Edward Margański (born September 17, 1943, in Kolbuszowa) is a Polish engineer, aircraft designer and inventor, pilot, founder of the Aviation Equipment Renovation and Production Plant (Zakłady Remontów i Produkcji Sprzętu Lotnicze) in Bielsko-Biała, currently the aviation company Margański & Mysłowski Aviation Works (Margański & Mysłowski Zakłady Lotnicze). Manufacturer of Swift S-1 and MDM-1 Fox gliders.

== Biography ==
Graduate of the Faculty of Power and Aeronautical Engineering (MEiL) of the Warsaw University of Technology. During his studies in 1962, he reactivated the Student Aviation Section under the name of the Pilots' Scientific Club. He also became the president of the Circle. After graduation, he was an assistant at the Department of Aerodynamics of the Institute of Aviation Technology and Applied Mechanics of the Ministry of Science and Higher Education of the Warsaw University of Technology. In the years 1970–1977, an employee of PZL Mielec, later a representative of PZL Mielec at the Institute of Aviation (IL) in Warsaw. Since 1978, director of the Glider Plant in Bielsko-Biała. In 1986, Edward Margański founded his own aviation company, Zakłady Remontów i Produkcji Sprzętu Lotnicze, in Bielsko-Biała, which produced mainly gliders, now transformed into Margański & Mysłowski Zakłady Lotnicze.

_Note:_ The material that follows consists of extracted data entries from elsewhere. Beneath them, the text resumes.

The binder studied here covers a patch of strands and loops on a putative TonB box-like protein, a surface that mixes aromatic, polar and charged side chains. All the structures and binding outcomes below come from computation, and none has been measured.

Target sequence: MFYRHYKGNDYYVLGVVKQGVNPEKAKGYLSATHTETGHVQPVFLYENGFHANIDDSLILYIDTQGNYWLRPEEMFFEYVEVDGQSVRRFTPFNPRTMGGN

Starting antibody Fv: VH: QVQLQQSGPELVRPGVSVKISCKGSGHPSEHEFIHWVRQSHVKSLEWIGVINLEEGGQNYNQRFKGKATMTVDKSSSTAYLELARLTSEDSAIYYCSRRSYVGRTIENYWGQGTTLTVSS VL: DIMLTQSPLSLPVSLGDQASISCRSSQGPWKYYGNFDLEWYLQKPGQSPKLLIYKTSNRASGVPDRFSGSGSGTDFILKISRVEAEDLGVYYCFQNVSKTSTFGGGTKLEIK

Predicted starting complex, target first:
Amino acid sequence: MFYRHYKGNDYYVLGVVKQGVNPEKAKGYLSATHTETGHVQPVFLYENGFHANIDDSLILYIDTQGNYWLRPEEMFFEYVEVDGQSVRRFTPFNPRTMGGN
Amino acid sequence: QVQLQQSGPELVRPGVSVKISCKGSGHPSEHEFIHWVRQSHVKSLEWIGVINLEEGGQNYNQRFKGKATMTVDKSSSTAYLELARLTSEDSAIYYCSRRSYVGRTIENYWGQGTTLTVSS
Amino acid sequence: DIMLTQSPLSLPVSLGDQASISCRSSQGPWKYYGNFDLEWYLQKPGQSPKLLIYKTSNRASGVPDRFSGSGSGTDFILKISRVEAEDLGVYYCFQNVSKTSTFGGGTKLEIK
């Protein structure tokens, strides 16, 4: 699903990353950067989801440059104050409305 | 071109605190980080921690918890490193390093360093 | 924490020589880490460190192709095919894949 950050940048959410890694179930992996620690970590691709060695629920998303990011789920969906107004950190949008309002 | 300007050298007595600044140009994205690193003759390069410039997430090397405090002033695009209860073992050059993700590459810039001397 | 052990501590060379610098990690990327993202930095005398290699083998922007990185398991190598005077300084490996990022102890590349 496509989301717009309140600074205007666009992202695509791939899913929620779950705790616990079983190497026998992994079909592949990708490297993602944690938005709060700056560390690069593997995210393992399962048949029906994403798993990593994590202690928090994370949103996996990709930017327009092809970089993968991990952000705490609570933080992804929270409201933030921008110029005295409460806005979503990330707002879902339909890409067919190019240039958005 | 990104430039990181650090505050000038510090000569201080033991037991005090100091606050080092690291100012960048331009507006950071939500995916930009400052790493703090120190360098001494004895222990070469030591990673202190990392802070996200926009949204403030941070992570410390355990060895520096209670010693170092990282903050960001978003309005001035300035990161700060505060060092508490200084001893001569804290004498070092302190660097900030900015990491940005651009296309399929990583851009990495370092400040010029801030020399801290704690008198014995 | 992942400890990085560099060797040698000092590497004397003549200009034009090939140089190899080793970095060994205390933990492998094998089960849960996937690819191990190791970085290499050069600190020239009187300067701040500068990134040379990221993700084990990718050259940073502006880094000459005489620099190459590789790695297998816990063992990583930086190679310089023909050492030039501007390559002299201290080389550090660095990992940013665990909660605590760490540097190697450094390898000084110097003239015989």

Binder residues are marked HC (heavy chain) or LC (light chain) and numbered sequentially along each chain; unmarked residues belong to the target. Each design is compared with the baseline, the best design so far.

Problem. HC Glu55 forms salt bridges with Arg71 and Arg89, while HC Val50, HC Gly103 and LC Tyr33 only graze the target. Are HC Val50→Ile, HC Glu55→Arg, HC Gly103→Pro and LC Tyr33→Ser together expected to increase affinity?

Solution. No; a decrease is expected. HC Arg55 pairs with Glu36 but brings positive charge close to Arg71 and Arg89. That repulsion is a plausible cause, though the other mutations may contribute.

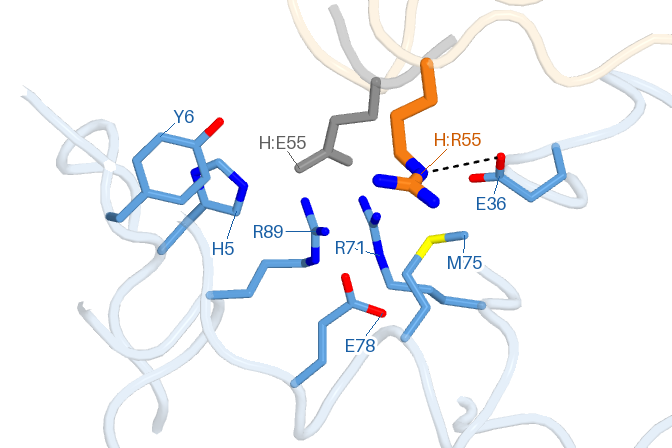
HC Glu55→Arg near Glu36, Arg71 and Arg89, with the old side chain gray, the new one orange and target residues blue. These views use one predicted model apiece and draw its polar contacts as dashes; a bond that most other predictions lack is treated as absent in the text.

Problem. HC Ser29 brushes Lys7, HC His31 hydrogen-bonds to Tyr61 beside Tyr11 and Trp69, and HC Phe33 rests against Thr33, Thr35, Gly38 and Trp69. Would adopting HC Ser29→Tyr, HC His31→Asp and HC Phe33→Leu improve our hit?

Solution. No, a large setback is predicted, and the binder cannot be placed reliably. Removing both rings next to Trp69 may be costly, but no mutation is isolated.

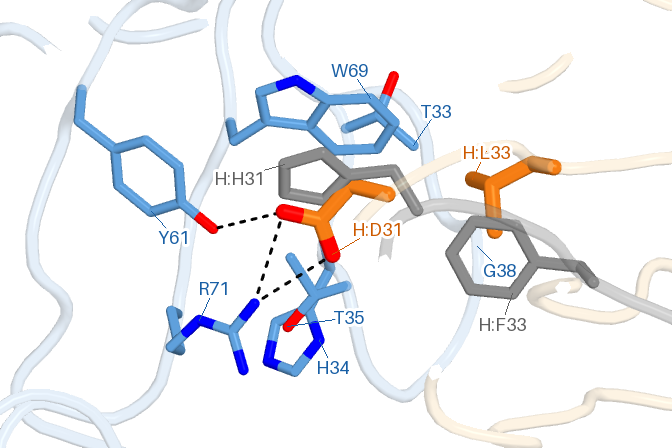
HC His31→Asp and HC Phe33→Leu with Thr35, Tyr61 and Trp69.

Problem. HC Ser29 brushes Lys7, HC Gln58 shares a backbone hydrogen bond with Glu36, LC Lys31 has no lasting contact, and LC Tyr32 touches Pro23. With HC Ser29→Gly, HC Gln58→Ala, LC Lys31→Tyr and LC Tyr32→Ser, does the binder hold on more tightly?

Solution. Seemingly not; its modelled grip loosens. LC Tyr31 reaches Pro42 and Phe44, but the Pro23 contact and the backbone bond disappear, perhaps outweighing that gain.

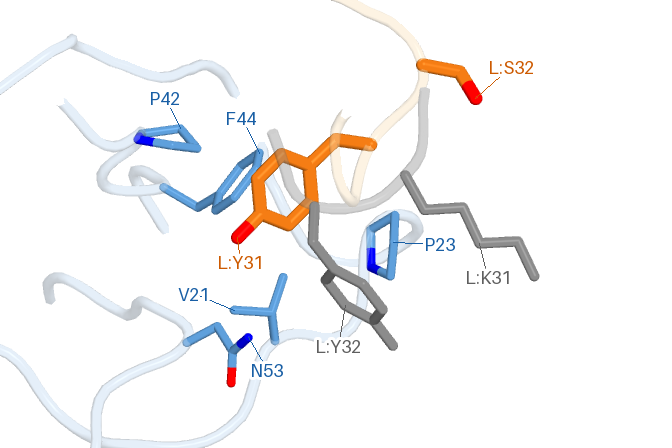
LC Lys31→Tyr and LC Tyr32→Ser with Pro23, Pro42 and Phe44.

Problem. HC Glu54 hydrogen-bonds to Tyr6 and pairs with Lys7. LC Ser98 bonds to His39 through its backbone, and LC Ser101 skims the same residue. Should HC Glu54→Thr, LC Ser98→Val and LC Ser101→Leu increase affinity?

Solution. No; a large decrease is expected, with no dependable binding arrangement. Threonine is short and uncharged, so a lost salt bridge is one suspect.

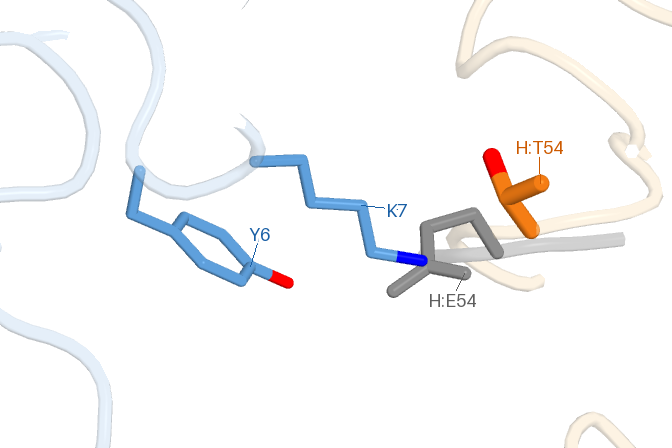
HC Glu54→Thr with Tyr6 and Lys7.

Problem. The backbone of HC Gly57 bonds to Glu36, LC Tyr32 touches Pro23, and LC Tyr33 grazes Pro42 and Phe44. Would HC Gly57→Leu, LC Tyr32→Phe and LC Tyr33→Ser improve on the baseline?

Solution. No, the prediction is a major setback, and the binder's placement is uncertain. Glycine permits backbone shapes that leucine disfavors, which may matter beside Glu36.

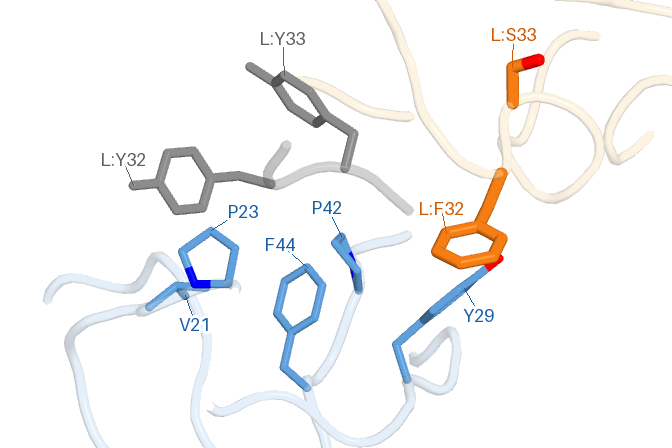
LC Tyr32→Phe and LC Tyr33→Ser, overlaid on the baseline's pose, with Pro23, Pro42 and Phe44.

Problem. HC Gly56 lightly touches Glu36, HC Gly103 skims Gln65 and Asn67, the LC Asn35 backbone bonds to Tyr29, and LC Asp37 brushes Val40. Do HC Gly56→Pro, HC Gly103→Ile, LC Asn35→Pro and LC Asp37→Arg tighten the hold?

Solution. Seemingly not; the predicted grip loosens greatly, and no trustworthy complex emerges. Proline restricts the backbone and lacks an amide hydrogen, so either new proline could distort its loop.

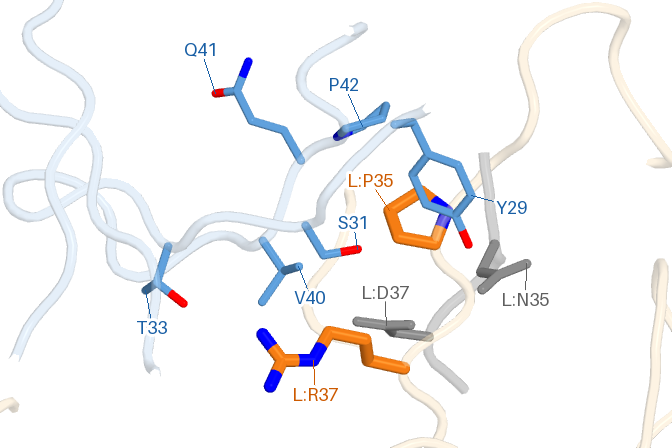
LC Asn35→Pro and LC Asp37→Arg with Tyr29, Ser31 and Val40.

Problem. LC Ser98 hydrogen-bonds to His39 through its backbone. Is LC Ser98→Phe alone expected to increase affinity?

Since 1998, Edward Margański has implemented his own project of a cheap jet aircraft with a composite structure, the EM-10 Bielik (Iskra II), the target successor of the TS-11 Iskra. He is also the designer of the EM-11 Orka sports and business aircraft.

While working on the EM-10 Bielik, he developed a flight control system called "Skrzydełkiem", now patented and tested on models.

He is the father of Małgorzata Margańska, a gliding instructor.